■ **What to produce**: Find and copy the lines in the records beneath this task that contain the word "CcmA".

═══ Study material

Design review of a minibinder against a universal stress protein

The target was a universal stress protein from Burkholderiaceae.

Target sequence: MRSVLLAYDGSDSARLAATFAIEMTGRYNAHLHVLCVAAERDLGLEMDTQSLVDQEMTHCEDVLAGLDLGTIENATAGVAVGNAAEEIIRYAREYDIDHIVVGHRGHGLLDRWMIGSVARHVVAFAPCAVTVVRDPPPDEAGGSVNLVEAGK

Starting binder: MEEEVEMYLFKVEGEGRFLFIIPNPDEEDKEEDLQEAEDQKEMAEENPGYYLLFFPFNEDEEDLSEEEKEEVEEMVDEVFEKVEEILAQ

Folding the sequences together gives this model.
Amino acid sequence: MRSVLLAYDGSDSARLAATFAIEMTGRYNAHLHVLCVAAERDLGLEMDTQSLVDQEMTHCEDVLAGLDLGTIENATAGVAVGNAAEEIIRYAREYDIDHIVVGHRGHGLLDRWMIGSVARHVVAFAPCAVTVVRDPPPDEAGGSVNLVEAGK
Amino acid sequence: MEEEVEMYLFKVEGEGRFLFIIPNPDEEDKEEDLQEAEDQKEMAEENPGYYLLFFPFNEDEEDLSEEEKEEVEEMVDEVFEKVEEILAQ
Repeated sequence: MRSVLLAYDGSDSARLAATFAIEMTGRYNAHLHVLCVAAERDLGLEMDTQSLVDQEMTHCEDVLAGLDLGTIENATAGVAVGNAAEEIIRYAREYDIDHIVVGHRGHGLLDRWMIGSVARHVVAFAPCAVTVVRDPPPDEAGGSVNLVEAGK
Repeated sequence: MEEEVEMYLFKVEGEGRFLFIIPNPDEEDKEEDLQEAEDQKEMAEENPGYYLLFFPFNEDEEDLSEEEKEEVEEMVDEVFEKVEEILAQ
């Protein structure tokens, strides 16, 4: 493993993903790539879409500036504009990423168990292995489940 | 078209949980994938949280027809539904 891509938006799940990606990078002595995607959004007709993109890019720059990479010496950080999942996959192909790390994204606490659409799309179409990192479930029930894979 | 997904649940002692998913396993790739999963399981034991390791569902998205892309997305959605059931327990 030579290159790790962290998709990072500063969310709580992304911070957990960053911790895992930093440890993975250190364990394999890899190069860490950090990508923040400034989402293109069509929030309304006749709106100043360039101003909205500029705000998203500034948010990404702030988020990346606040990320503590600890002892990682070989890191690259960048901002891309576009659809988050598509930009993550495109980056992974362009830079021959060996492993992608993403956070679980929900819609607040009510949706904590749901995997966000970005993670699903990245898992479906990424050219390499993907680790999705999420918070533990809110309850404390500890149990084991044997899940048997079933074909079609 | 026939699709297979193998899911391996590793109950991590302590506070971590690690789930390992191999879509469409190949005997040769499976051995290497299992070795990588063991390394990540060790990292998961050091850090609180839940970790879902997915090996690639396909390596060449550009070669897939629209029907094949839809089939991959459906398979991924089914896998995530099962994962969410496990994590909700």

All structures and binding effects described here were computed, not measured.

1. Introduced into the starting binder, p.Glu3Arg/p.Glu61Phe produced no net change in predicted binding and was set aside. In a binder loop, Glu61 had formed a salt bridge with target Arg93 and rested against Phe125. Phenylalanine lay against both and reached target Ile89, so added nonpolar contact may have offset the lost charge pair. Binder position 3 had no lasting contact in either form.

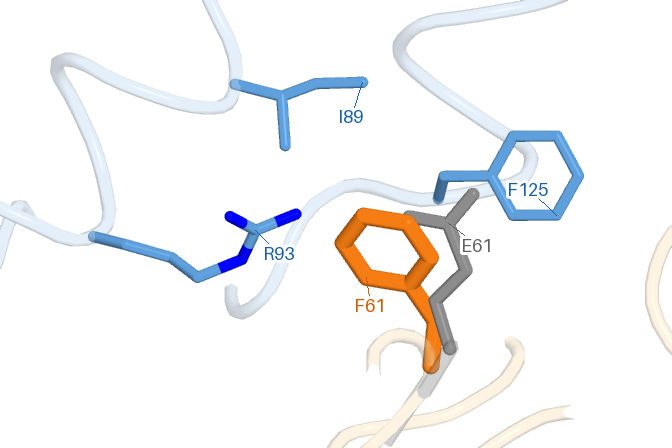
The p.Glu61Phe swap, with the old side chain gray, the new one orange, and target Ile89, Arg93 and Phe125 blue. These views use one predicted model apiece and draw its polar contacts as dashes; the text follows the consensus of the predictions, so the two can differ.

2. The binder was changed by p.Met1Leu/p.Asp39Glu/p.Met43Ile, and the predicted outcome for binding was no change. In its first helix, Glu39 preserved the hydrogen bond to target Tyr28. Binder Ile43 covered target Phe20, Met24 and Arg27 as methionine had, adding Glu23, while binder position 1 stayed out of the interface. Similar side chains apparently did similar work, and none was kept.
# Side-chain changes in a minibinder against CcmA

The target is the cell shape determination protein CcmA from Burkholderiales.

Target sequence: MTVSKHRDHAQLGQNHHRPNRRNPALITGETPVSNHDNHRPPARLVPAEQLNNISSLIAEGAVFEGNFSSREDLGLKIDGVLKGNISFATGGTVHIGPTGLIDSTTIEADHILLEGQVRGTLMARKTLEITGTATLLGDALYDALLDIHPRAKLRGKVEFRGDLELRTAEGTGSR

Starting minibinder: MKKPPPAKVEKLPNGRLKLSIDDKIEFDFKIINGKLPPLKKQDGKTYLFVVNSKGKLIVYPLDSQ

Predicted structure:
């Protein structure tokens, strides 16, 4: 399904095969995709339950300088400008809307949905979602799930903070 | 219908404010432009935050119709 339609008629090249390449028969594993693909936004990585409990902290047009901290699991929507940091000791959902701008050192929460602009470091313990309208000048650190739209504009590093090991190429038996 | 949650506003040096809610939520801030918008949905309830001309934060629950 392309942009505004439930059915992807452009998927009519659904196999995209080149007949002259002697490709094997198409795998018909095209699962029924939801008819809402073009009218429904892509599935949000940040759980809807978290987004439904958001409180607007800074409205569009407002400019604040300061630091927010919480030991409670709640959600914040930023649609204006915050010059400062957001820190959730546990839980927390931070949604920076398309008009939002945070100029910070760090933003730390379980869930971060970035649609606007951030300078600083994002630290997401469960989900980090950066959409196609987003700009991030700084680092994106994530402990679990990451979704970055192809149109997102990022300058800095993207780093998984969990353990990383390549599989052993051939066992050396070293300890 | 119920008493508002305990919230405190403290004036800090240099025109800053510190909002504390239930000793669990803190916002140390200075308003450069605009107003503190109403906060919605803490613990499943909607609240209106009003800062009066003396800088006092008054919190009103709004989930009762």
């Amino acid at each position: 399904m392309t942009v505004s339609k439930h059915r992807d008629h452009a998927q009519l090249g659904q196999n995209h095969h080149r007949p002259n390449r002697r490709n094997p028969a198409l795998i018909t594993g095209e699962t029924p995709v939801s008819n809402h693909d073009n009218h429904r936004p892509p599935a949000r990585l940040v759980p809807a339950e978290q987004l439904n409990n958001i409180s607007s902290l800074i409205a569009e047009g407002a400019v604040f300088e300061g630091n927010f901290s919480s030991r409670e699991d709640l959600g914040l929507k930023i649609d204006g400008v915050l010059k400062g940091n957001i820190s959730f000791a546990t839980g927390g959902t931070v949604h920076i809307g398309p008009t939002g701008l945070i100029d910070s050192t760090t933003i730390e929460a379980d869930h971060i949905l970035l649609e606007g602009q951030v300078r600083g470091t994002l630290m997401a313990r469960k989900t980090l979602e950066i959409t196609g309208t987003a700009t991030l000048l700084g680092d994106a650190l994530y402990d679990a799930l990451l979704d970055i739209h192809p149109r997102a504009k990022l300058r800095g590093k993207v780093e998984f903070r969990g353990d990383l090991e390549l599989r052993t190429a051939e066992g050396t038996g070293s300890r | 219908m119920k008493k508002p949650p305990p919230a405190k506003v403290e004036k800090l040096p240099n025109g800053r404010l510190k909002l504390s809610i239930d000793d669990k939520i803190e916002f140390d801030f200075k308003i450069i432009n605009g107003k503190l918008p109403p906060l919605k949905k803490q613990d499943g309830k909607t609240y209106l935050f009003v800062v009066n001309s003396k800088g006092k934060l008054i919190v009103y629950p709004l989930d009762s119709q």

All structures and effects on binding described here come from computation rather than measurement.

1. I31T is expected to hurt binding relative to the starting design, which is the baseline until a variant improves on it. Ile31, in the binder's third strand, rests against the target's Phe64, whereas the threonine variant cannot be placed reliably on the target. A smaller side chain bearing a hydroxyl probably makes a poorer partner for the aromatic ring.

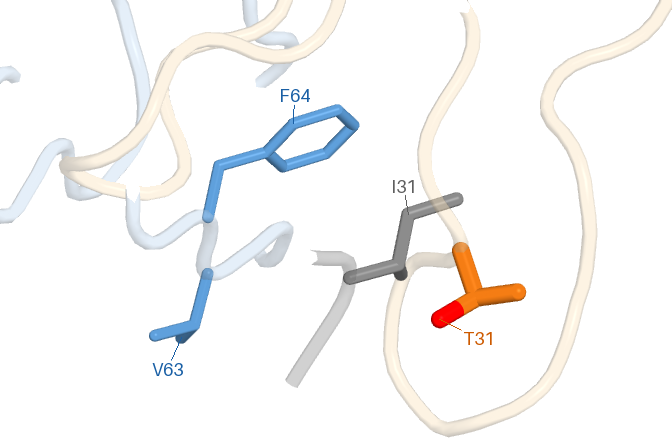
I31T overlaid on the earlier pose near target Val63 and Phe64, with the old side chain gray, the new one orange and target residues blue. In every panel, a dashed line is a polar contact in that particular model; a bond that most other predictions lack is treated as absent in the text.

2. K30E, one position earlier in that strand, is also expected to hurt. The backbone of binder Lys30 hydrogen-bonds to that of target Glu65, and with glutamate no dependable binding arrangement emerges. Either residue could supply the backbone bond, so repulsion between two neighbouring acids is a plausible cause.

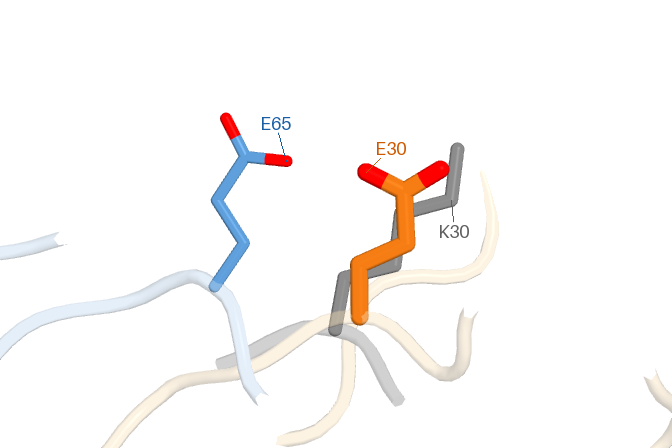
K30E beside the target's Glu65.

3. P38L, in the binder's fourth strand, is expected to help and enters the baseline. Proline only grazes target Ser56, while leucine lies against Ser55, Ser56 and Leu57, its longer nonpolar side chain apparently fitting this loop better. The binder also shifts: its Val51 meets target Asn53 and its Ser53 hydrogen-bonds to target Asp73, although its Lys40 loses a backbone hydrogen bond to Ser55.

══════

■ **Answer to the exercise**:
# Side-chain changes in a minibinder against CcmA
The target is the cell shape determination protein CcmA from Burkholderiales.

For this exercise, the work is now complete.